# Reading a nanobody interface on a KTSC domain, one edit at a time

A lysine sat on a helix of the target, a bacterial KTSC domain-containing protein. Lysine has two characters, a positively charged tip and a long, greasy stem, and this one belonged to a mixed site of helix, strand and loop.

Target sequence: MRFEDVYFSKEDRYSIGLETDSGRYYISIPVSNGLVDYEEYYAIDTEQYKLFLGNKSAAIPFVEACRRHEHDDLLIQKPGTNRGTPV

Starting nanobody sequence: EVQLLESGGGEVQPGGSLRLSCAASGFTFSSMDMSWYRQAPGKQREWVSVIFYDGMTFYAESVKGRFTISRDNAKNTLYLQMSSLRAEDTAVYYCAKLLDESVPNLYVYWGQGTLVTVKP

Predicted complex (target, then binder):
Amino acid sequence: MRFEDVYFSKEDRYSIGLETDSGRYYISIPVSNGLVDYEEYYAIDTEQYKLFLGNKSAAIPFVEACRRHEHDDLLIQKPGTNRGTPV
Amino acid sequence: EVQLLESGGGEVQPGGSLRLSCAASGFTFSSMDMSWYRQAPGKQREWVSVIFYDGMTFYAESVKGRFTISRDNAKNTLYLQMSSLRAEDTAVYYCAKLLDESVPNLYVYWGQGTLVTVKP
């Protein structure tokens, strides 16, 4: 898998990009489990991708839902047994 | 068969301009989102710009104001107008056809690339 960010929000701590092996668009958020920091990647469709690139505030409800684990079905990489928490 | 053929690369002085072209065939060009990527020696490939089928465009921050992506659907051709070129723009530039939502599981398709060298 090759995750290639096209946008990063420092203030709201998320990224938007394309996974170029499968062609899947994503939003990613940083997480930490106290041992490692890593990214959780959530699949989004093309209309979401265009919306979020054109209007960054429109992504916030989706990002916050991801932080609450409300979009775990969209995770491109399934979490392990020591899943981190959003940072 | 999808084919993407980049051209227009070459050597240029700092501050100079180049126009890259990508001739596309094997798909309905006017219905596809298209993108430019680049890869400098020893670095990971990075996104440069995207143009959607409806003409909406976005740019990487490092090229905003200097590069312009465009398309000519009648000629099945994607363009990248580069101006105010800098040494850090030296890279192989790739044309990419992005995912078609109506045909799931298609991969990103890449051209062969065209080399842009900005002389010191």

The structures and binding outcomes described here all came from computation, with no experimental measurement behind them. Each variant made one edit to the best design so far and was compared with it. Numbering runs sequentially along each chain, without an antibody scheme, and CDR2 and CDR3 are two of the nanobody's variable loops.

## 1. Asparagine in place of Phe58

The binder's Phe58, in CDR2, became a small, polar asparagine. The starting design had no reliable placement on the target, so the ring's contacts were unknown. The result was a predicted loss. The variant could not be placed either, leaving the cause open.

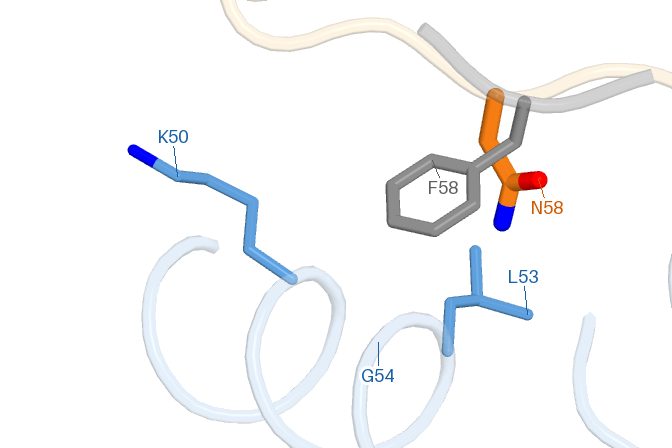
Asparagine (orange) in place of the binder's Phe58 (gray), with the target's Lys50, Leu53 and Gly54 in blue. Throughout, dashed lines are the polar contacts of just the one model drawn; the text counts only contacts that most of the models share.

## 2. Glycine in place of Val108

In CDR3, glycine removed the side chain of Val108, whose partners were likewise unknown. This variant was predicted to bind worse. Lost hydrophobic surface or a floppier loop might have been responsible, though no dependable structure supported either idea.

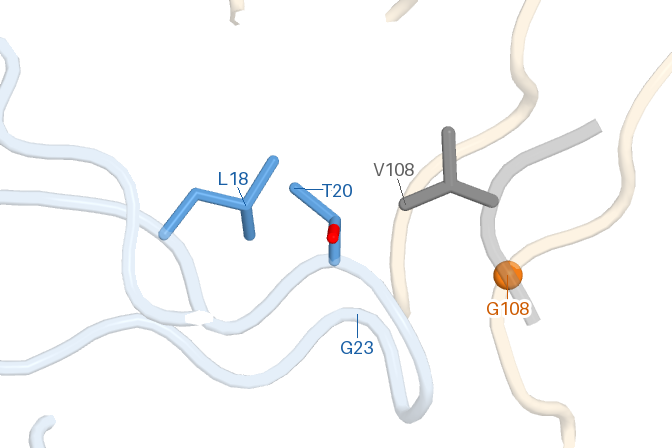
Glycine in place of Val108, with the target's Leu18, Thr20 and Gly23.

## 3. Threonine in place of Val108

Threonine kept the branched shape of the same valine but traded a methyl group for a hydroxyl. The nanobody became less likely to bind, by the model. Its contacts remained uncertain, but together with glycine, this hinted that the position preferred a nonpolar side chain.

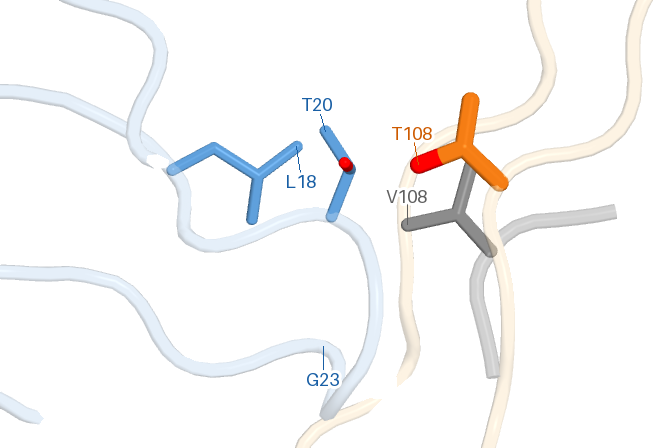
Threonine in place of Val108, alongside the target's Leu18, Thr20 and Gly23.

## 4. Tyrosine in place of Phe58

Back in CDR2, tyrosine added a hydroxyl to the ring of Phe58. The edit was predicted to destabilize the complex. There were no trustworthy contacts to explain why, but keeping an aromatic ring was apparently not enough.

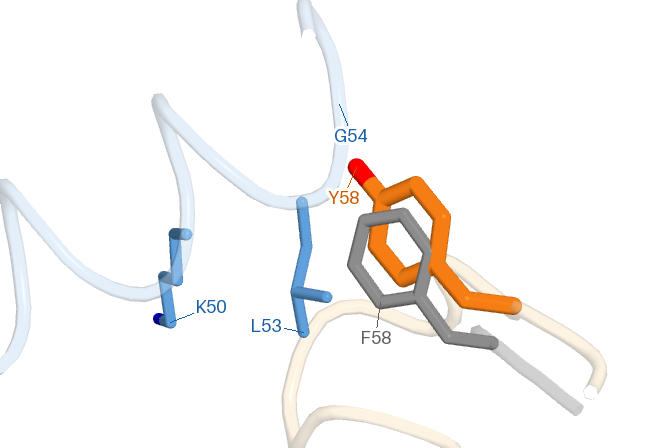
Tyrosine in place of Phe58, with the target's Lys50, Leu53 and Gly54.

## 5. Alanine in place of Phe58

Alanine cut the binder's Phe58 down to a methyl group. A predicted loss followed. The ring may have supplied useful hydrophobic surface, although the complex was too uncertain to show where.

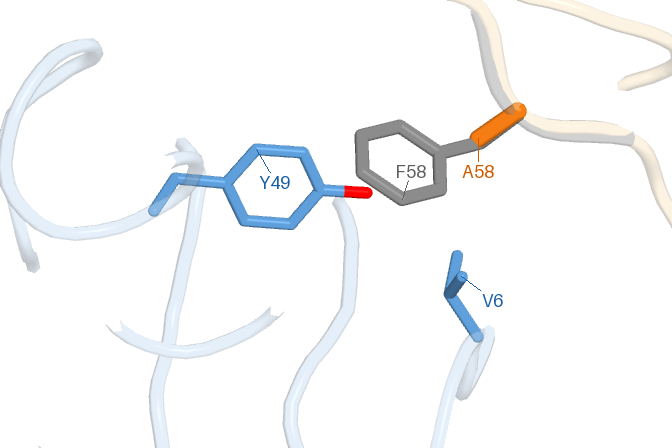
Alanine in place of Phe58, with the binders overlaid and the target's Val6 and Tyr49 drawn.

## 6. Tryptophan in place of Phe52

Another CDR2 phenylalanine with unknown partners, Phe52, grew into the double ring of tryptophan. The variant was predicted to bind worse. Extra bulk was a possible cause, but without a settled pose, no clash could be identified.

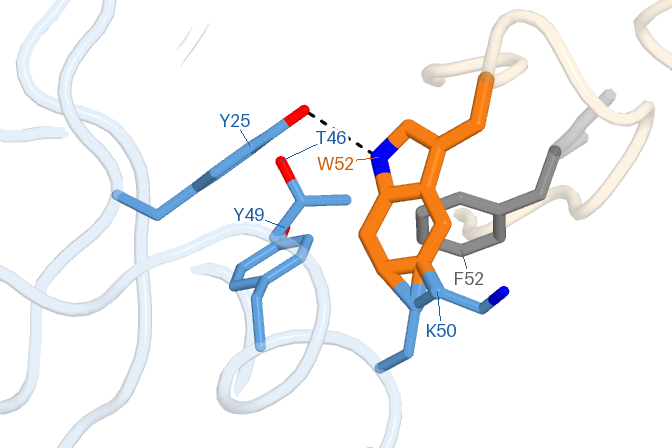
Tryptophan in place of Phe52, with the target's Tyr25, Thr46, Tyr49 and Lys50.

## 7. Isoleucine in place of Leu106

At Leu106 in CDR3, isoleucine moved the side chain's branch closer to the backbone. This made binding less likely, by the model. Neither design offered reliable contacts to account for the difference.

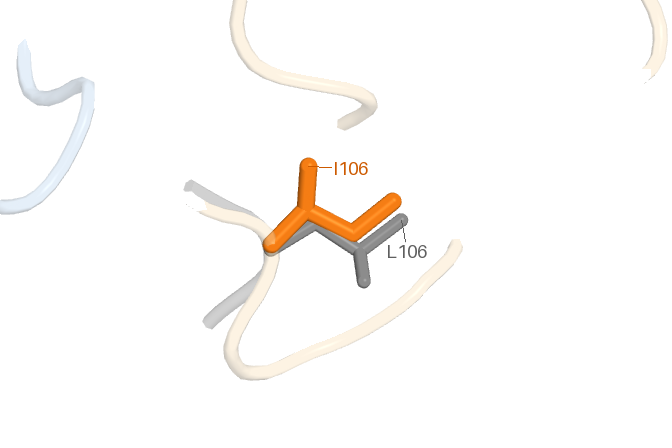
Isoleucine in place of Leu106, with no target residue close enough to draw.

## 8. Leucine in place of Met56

◇ ◇ ◇ ◇

Only lines containing the string "design" are needed. Pull each of them out of the records above.

Written answer:
The structures and binding outcomes described here all came from computation, with no experimental measurement behind them. Each variant made one edit to the best design so far and was compared with it. Numbering runs sequentially along each chain, without an antibody scheme, and CDR2 and CDR3 are two of the nanobody's variable loops.
The binder's Phe58, in CDR2, became a small, polar asparagine. The starting design had no reliable placement on the target, so the ring's contacts were unknown. The result was a predicted loss. The variant could not be placed either, leaving the cause open.
At Leu106 in CDR3, isoleucine moved the side chain's branch closer to the backbone. This made binding less likely, by the model. Neither design offered reliable contacts to account for the difference.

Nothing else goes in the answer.